__Assignment__:
Everything from the line holding "I52L and E33D" to the end of the listing below should be copied exactly, line for line, minus the pictures.

__Data__:
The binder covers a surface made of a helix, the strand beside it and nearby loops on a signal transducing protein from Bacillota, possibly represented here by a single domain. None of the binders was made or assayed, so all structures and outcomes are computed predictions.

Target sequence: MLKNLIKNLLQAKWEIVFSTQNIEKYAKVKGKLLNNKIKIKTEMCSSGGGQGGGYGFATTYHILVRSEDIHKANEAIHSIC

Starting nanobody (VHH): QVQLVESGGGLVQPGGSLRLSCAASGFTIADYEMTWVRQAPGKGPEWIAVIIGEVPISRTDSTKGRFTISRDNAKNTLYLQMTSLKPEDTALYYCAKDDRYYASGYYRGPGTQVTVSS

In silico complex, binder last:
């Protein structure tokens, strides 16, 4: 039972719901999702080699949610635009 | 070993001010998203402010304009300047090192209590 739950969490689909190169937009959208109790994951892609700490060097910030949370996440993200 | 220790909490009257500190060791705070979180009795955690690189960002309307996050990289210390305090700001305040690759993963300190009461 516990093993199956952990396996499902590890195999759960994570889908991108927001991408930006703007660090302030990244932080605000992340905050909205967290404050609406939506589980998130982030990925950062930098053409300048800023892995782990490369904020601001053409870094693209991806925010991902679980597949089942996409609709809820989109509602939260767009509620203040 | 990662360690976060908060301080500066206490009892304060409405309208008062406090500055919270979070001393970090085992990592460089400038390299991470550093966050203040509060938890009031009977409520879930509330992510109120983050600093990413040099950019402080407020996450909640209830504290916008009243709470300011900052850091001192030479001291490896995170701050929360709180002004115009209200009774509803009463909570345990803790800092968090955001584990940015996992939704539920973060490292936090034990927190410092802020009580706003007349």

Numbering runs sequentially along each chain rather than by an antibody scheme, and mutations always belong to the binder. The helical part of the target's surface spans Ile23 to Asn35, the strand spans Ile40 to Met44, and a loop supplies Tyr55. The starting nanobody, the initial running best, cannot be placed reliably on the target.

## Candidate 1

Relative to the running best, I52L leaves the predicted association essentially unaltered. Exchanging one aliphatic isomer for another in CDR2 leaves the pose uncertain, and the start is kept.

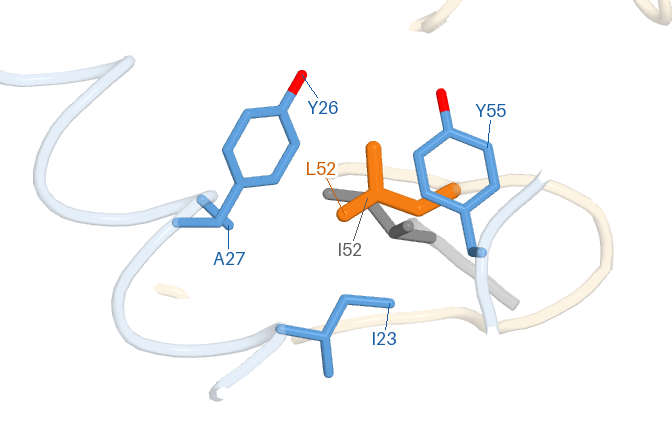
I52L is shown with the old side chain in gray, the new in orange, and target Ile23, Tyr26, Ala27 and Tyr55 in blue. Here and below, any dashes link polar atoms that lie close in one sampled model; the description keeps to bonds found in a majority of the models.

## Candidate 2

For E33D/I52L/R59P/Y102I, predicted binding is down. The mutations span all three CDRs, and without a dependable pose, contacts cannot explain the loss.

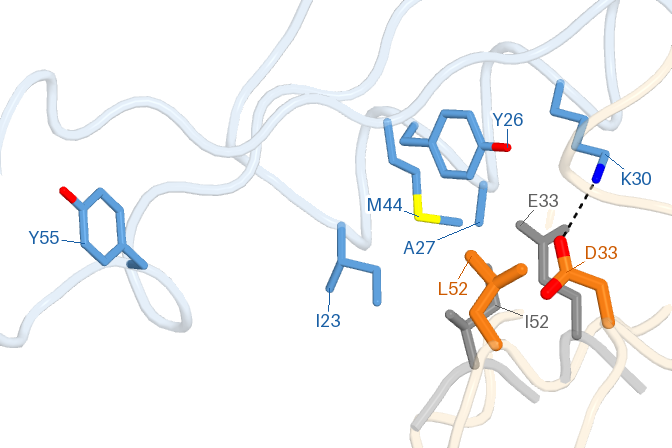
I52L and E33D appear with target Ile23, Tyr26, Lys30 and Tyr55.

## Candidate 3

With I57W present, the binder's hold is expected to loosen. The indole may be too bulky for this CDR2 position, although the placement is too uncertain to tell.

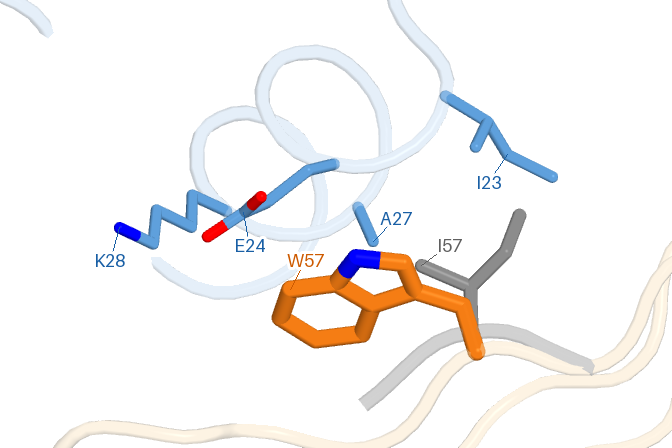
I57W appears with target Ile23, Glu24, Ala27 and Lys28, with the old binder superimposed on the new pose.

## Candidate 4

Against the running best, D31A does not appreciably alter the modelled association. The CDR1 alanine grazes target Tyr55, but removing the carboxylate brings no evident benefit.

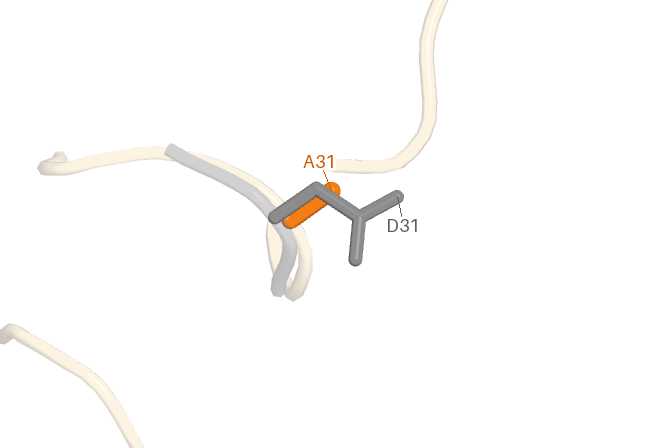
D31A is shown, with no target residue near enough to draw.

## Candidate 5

__Answer to the exercise__:
I52L and E33D appear with target Ile23, Tyr26, Lys30 and Tyr55.

## Candidate 3

With I57W present, the binder's hold is expected to loosen. The indole may be too bulky for this CDR2 position, although the placement is too uncertain to tell.

I57W appears with target Ile23, Glu24, Ala27 and Lys28, with the old binder superimposed on the new pose.

## Candidate 4

Against the running best, D31A does not appreciably alter the modelled association. The CDR1 alanine grazes target Tyr55, but removing the carboxylate brings no evident benefit.

D31A is shown, with no target residue near enough to draw.

## Candidate 5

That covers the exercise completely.